Amazon.com, Inc. (NASDAQ:AMZN) took out its first long-term debt in 2012, $3.1 billion worth, and is paying it off slowly. The money is being plowed back into infrastructure, not just for its retail operations but for its EC2 cloud. Netcraft, which does a regular automated census of Internet servers, estimated the company had 158,000 servers online last month, mostly in an immense Virginia data center. But the company is increasingly dispersed, with centers in England, Japan, Singapore and the United Kingdom.
Of greater concern to investors in cloud is its pricing. Gigaom.com this week reported what it called an “80% price cut” on some Amazon cloud services, although it later backtracked partially, writing that cuts of 37-57% on other services were more applicable.
The company is also broadening its line. What was once base infrastructure is now available in flavors for Red Hat Enterprise Linux and Microsoft Windows as well.
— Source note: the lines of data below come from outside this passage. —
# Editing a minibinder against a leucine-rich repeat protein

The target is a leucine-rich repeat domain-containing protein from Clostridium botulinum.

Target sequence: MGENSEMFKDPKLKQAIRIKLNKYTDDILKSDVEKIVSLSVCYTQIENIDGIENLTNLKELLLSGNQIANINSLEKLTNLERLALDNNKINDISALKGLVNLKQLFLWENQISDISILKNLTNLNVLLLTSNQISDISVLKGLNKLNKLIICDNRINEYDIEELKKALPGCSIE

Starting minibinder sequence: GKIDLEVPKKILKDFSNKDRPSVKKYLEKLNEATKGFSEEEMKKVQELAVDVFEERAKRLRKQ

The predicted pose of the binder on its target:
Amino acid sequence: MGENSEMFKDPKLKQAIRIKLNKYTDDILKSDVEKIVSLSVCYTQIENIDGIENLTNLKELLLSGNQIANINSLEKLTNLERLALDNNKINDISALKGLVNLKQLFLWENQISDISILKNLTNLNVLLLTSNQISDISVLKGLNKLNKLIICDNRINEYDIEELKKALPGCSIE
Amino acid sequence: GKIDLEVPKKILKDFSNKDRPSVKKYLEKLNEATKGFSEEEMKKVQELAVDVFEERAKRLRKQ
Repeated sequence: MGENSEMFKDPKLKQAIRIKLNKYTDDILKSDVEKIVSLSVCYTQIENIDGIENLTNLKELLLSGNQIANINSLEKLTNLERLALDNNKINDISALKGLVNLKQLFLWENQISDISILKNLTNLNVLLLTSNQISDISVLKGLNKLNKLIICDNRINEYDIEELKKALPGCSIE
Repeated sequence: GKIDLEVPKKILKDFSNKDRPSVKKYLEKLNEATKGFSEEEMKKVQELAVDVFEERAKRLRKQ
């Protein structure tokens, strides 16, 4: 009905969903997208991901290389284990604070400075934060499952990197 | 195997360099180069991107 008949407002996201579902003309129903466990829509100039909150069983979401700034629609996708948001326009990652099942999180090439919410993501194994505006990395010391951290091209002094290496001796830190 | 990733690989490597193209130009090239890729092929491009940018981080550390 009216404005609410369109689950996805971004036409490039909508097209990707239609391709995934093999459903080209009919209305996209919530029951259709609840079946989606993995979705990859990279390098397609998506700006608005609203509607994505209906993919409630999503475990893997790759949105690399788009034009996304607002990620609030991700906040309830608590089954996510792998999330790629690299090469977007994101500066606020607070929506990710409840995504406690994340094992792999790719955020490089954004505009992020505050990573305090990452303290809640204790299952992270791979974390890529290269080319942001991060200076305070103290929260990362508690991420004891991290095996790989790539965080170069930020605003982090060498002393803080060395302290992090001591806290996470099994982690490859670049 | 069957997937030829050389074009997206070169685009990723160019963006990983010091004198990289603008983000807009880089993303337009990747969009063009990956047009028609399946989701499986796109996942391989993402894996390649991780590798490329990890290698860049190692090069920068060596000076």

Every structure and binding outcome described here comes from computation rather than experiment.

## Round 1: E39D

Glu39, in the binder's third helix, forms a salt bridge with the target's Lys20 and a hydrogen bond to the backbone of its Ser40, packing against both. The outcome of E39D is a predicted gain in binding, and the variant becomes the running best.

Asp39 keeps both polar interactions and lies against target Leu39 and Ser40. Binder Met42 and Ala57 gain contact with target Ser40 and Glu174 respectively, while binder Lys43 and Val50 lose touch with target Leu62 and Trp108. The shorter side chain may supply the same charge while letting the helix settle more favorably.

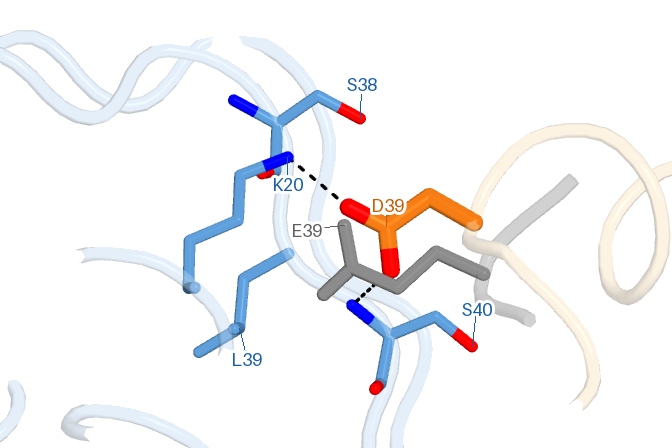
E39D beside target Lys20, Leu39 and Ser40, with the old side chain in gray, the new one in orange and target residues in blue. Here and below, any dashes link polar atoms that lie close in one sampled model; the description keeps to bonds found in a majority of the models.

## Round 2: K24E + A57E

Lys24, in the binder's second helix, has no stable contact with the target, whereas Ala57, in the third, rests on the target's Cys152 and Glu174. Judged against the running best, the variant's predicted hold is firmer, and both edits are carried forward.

Still, there is no price that’s higher than $2/hour, even for the largest storage clusters, although there are up-front and reservation fees on those prices.
Amazon does not break out its cloud revenues, clustering them into something called “other,” but Macquarie Capital thinks it’s worth $19 billion and that will double by 2015. That means investors are paying a little over $2 for every $1 in Amazon.com, Inc. (NASDAQ:AMZN) retail sales – still a high figure, but with growth this fast not unreasonable.
Who Amazon is killing
Amazon is doing the most damage to companies that sought to create alternatives to its infrastructure and platform.
Rackspace, for instance, has seen its stock price cut nearly in half during 2013. The San Antonio-based company, which pioneered the development of Open Stack, an open-source cloud infrastructure, has seen its growth stop nearly dead in its tracks, growing just $10 million quarter-to-quarter. The balance sheet isn’t growing, and cash flow has been cut.